Top of MATERIAL TO PROCESS

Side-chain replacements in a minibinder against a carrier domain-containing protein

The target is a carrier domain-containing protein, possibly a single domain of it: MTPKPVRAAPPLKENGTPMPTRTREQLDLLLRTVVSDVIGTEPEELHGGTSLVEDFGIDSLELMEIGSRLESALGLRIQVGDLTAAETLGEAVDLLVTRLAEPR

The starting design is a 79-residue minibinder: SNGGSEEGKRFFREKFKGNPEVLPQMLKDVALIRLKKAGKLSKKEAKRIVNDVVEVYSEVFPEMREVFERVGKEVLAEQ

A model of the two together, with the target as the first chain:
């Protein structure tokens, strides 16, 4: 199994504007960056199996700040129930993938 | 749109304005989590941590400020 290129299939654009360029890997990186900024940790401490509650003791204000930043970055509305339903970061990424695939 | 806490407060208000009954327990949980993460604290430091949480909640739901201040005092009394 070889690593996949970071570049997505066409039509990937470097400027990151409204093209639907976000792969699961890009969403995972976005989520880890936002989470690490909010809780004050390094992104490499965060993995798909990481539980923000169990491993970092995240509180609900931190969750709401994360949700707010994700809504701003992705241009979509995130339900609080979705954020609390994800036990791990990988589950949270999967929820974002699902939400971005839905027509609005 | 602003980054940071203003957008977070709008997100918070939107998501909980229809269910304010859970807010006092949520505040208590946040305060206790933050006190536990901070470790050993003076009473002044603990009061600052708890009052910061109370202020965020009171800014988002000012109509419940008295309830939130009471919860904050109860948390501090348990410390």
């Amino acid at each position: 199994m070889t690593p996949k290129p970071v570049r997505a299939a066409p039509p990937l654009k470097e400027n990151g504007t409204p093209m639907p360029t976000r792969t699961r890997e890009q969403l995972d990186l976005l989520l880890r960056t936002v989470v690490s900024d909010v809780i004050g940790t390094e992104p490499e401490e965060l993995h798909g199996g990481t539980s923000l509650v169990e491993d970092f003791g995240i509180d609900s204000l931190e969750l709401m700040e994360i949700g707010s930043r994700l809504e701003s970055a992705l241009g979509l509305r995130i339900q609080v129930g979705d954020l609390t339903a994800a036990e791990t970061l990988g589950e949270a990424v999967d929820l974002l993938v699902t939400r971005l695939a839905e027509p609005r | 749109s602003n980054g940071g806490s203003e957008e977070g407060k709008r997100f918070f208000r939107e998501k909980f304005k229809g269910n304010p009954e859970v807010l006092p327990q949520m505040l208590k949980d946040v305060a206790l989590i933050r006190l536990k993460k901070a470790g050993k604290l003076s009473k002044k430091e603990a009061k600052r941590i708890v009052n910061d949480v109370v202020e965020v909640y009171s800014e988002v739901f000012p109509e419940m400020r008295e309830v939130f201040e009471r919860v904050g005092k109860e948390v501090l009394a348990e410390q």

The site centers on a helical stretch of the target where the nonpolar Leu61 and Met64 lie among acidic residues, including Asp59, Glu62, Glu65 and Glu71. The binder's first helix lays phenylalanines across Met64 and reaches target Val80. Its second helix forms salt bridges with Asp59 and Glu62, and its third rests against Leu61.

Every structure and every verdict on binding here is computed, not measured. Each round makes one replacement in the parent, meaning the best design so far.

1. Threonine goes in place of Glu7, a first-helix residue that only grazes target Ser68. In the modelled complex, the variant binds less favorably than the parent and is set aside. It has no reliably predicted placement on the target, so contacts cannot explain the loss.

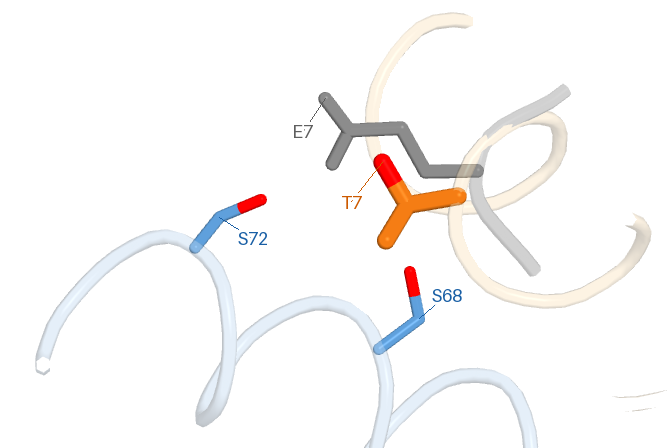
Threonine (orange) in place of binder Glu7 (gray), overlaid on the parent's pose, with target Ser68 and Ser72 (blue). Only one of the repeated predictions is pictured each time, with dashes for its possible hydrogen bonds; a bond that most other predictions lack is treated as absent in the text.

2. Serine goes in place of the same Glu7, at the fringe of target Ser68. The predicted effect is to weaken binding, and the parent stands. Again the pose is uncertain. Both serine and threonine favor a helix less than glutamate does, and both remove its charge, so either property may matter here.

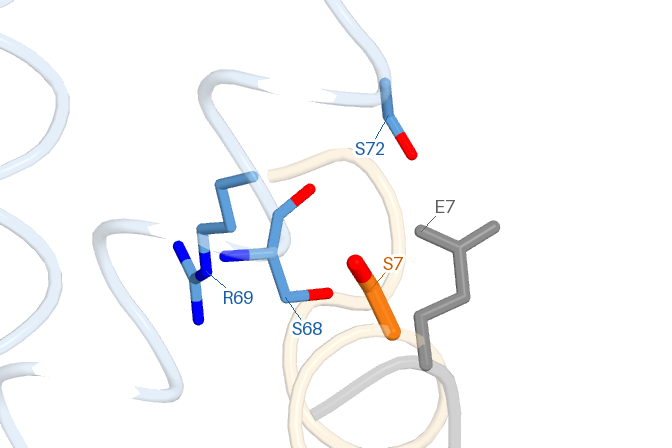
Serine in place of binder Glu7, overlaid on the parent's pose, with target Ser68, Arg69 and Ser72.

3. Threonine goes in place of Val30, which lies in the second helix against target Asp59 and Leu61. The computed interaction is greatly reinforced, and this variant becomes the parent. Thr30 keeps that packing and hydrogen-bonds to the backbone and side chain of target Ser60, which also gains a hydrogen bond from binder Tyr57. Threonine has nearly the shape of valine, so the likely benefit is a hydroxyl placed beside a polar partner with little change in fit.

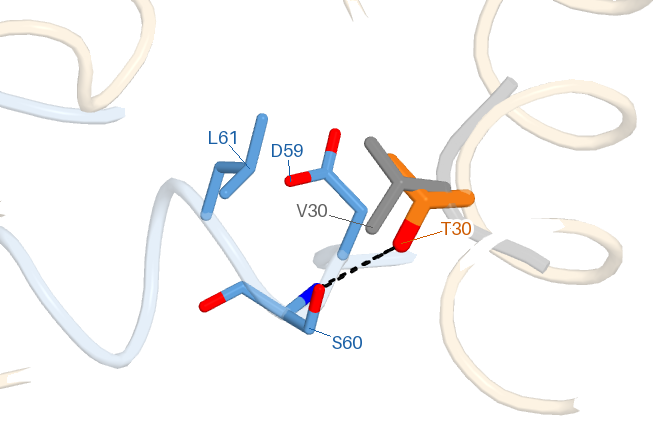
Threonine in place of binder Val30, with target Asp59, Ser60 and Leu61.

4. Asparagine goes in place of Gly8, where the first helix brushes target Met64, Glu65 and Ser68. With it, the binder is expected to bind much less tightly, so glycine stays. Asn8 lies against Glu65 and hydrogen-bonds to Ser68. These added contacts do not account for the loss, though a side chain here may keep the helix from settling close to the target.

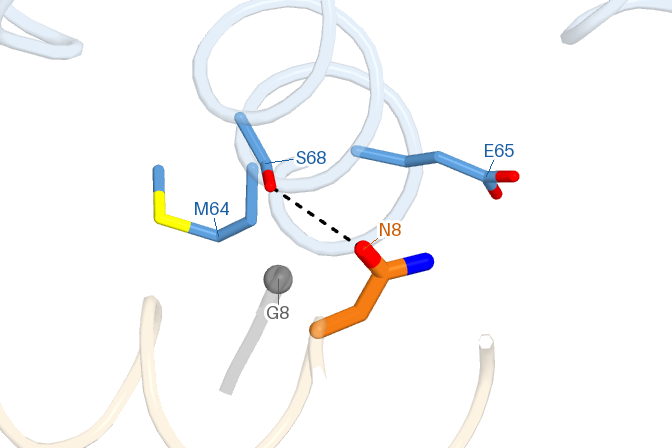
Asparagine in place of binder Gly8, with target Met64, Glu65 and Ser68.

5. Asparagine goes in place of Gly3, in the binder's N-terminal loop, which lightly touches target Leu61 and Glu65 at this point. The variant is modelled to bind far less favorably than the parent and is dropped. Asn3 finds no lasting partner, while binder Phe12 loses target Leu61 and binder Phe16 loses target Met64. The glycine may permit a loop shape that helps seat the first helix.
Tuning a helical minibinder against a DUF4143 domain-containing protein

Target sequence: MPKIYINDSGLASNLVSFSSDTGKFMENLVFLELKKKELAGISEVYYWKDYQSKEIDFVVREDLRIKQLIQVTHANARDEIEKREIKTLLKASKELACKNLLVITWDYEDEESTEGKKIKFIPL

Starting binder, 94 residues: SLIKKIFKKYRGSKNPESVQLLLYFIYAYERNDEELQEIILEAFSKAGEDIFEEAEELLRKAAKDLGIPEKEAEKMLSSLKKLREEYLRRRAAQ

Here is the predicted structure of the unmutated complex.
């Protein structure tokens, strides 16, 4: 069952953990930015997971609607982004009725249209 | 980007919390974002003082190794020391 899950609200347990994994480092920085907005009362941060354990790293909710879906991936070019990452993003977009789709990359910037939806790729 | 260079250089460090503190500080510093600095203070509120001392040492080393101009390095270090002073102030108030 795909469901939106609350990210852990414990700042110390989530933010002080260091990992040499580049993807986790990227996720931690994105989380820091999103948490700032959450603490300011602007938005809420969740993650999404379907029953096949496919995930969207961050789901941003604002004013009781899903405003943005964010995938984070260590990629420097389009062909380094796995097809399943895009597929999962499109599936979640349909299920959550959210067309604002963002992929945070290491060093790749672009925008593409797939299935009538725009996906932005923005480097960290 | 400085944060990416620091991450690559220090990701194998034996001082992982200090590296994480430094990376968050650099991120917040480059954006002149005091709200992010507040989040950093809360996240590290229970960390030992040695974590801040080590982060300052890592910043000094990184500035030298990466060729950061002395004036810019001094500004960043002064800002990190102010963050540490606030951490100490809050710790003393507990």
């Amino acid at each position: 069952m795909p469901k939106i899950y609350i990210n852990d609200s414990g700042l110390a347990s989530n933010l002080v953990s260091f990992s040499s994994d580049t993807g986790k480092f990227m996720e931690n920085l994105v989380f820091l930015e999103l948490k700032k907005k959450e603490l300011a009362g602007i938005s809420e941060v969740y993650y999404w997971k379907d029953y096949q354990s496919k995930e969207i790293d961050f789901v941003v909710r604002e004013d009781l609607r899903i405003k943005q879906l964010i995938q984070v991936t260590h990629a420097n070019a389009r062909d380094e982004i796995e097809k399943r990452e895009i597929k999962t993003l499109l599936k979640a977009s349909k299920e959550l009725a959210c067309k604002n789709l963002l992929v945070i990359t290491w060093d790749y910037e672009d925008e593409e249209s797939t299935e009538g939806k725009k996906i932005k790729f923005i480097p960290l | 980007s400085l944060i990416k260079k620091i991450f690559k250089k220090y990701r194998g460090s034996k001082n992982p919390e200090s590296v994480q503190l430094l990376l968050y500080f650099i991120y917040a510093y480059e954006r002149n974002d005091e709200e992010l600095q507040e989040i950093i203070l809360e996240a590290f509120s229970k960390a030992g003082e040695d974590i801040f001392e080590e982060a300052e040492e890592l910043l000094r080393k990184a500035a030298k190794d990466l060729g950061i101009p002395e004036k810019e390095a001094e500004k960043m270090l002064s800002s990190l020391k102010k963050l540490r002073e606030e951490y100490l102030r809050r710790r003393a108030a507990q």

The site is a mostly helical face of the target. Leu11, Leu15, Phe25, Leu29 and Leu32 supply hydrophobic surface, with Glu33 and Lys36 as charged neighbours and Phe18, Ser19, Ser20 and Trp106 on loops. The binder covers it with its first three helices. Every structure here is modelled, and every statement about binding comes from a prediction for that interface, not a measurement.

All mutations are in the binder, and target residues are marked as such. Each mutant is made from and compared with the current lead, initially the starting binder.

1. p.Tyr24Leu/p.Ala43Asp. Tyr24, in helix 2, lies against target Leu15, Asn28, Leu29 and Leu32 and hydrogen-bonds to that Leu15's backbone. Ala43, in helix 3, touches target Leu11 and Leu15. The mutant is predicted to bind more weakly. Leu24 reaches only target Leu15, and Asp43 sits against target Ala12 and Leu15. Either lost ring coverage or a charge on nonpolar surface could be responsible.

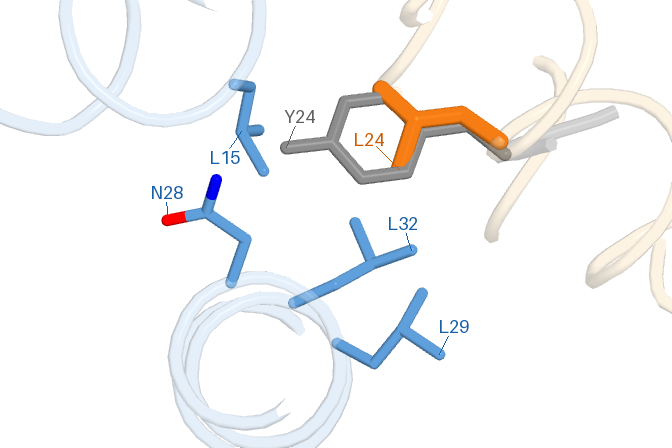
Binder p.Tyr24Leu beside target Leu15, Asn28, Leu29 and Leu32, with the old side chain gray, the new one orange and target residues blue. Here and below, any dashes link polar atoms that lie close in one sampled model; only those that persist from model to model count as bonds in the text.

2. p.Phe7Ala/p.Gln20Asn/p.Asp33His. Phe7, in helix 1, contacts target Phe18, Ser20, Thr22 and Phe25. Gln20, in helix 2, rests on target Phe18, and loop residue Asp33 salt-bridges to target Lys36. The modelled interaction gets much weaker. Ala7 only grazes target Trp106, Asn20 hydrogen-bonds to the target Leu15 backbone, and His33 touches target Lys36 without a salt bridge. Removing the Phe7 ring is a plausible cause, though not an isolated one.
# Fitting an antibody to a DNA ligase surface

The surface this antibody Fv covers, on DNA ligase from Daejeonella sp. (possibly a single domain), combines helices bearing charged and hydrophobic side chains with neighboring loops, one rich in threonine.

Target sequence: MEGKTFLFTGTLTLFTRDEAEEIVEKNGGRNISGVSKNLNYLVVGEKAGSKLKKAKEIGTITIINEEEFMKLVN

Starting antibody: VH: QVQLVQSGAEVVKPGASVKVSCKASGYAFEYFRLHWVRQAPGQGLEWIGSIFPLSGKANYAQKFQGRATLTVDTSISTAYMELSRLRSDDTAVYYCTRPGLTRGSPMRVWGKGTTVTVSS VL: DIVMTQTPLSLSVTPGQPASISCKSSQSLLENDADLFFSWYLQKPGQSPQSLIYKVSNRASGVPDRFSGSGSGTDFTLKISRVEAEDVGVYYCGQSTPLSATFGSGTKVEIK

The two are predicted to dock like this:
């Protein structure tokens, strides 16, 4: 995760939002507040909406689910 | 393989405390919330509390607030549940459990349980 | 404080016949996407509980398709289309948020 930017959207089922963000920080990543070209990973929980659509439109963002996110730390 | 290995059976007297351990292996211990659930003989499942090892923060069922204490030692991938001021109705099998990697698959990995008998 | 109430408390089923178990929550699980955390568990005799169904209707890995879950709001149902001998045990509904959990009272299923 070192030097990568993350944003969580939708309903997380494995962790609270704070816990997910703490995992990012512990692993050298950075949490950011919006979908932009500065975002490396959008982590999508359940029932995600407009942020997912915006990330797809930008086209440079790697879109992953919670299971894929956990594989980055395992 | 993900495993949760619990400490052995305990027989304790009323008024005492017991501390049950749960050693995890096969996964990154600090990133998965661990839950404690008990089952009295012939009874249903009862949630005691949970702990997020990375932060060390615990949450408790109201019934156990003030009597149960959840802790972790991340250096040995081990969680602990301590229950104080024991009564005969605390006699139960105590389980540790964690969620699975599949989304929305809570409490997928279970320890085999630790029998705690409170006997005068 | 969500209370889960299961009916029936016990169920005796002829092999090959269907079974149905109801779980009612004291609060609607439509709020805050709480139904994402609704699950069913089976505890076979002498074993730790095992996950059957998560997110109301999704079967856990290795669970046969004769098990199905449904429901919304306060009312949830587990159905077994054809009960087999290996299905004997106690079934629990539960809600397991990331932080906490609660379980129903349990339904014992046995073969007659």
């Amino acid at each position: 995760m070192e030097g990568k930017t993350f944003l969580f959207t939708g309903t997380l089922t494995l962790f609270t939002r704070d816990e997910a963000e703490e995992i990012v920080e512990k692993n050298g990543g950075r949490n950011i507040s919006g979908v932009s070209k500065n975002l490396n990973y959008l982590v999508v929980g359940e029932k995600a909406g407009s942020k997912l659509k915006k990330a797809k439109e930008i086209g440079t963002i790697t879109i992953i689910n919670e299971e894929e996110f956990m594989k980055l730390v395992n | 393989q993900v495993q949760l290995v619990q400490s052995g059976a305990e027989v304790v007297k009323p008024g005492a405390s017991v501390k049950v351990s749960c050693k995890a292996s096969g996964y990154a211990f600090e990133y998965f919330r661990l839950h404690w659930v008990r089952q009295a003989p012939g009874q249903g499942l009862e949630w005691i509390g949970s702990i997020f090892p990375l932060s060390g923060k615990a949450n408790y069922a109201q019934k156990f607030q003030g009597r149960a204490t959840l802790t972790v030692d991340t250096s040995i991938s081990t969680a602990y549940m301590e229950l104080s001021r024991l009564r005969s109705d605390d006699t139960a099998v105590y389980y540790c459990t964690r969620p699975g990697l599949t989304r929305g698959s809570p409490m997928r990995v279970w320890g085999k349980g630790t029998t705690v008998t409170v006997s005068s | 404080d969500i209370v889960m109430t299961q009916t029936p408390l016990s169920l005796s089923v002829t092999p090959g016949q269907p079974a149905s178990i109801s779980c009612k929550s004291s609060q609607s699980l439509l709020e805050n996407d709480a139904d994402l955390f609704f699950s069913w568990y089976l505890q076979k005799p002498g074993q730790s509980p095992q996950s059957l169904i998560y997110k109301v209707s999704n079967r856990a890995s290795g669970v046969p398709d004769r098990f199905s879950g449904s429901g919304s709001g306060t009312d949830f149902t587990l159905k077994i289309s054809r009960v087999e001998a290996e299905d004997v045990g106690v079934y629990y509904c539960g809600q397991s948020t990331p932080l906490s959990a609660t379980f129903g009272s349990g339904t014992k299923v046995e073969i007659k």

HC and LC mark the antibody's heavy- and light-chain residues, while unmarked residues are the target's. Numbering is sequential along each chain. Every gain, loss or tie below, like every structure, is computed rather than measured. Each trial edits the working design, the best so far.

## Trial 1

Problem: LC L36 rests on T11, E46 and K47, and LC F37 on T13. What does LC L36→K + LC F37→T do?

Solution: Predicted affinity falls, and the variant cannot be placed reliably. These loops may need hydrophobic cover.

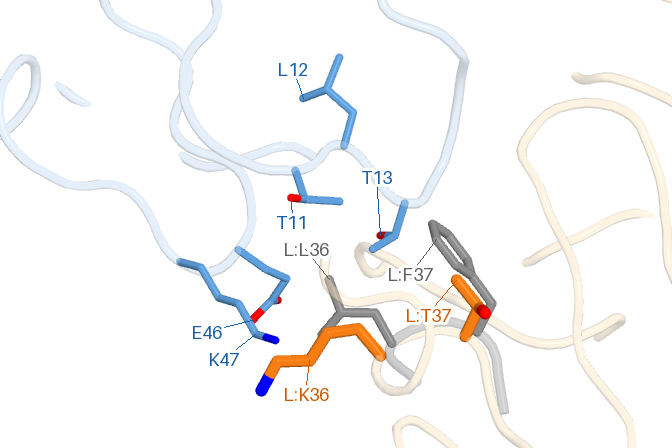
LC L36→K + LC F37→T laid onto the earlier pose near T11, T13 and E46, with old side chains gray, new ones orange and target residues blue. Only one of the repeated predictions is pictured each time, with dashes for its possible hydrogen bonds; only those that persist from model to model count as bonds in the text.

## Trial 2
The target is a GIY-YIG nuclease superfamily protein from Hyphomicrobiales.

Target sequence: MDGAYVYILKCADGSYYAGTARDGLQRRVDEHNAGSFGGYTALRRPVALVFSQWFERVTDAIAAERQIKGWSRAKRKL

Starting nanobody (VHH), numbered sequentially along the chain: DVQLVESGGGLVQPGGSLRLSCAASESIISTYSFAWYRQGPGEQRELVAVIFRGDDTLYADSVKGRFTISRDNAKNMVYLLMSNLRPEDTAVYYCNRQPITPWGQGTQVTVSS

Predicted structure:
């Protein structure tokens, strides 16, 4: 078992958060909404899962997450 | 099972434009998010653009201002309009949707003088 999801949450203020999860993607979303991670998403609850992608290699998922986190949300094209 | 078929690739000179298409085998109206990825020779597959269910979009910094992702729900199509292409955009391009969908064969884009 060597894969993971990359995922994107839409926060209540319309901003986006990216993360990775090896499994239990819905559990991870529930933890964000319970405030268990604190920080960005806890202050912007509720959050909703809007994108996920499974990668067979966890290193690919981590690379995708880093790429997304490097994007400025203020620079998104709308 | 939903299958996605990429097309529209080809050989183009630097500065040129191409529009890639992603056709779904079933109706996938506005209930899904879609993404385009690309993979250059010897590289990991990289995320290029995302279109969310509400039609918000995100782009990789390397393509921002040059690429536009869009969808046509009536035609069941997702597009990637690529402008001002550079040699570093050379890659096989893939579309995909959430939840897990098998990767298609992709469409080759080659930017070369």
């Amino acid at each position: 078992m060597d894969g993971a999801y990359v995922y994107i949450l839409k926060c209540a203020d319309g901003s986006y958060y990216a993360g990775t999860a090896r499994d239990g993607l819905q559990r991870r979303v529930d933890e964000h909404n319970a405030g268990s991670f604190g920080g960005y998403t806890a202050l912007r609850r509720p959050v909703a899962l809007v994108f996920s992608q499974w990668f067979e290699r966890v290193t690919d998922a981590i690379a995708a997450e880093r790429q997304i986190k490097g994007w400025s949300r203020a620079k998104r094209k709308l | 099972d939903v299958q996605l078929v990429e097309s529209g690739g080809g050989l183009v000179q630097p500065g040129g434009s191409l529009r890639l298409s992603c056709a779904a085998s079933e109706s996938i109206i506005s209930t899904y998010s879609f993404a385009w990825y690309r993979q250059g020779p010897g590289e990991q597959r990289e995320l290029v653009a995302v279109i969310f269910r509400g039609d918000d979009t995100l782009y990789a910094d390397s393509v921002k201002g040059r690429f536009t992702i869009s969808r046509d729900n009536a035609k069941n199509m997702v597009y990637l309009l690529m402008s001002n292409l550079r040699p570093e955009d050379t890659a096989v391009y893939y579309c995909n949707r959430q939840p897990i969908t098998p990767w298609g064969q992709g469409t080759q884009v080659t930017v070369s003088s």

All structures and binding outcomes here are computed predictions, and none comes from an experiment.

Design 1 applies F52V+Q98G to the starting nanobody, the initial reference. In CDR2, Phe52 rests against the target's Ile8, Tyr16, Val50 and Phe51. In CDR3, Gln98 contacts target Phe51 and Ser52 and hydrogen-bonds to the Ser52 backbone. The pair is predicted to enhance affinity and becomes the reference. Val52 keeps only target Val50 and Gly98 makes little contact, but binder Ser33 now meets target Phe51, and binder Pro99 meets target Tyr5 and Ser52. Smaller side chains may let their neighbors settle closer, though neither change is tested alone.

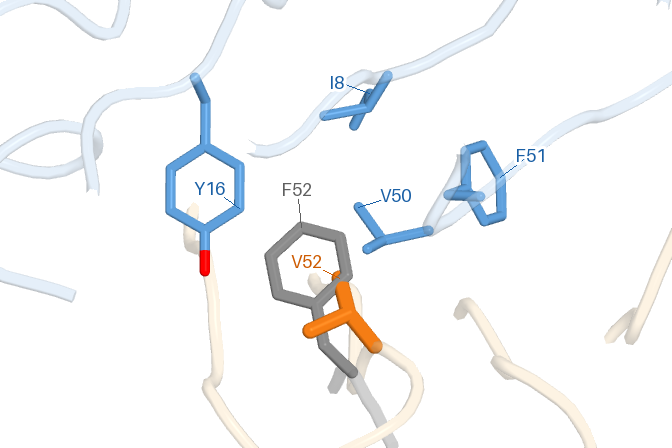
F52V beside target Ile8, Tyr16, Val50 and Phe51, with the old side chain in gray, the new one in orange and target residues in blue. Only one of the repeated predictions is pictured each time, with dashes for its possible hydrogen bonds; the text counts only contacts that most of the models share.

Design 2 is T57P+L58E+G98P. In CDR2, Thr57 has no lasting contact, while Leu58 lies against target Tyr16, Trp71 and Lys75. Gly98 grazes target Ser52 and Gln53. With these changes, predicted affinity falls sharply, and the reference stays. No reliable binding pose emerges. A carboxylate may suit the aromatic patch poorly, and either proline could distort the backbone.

Bottom of MATERIAL TO PROCESS

● YOUR INSTRUCTIONS
Note down each line above where the word "sequence" occurs.

● SOLUTION FOR THIS PROBLEM
Target sequence: MPKIYINDSGLASNLVSFSSDTGKFMENLVFLELKKKELAGISEVYYWKDYQSKEIDFVVREDLRIKQLIQVTHANARDEIEKREIKTLLKASKELACKNLLVITWDYEDEESTEGKKIKFIPL
Target sequence: MEGKTFLFTGTLTLFTRDEAEEIVEKNGGRNISGVSKNLNYLVVGEKAGSKLKKAKEIGTITIINEEEFMKLVN
Target sequence: MDGAYVYILKCADGSYYAGTARDGLQRRVDEHNAGSFGGYTALRRPVALVFSQWFERVTDAIAAERQIKGWSRAKRKL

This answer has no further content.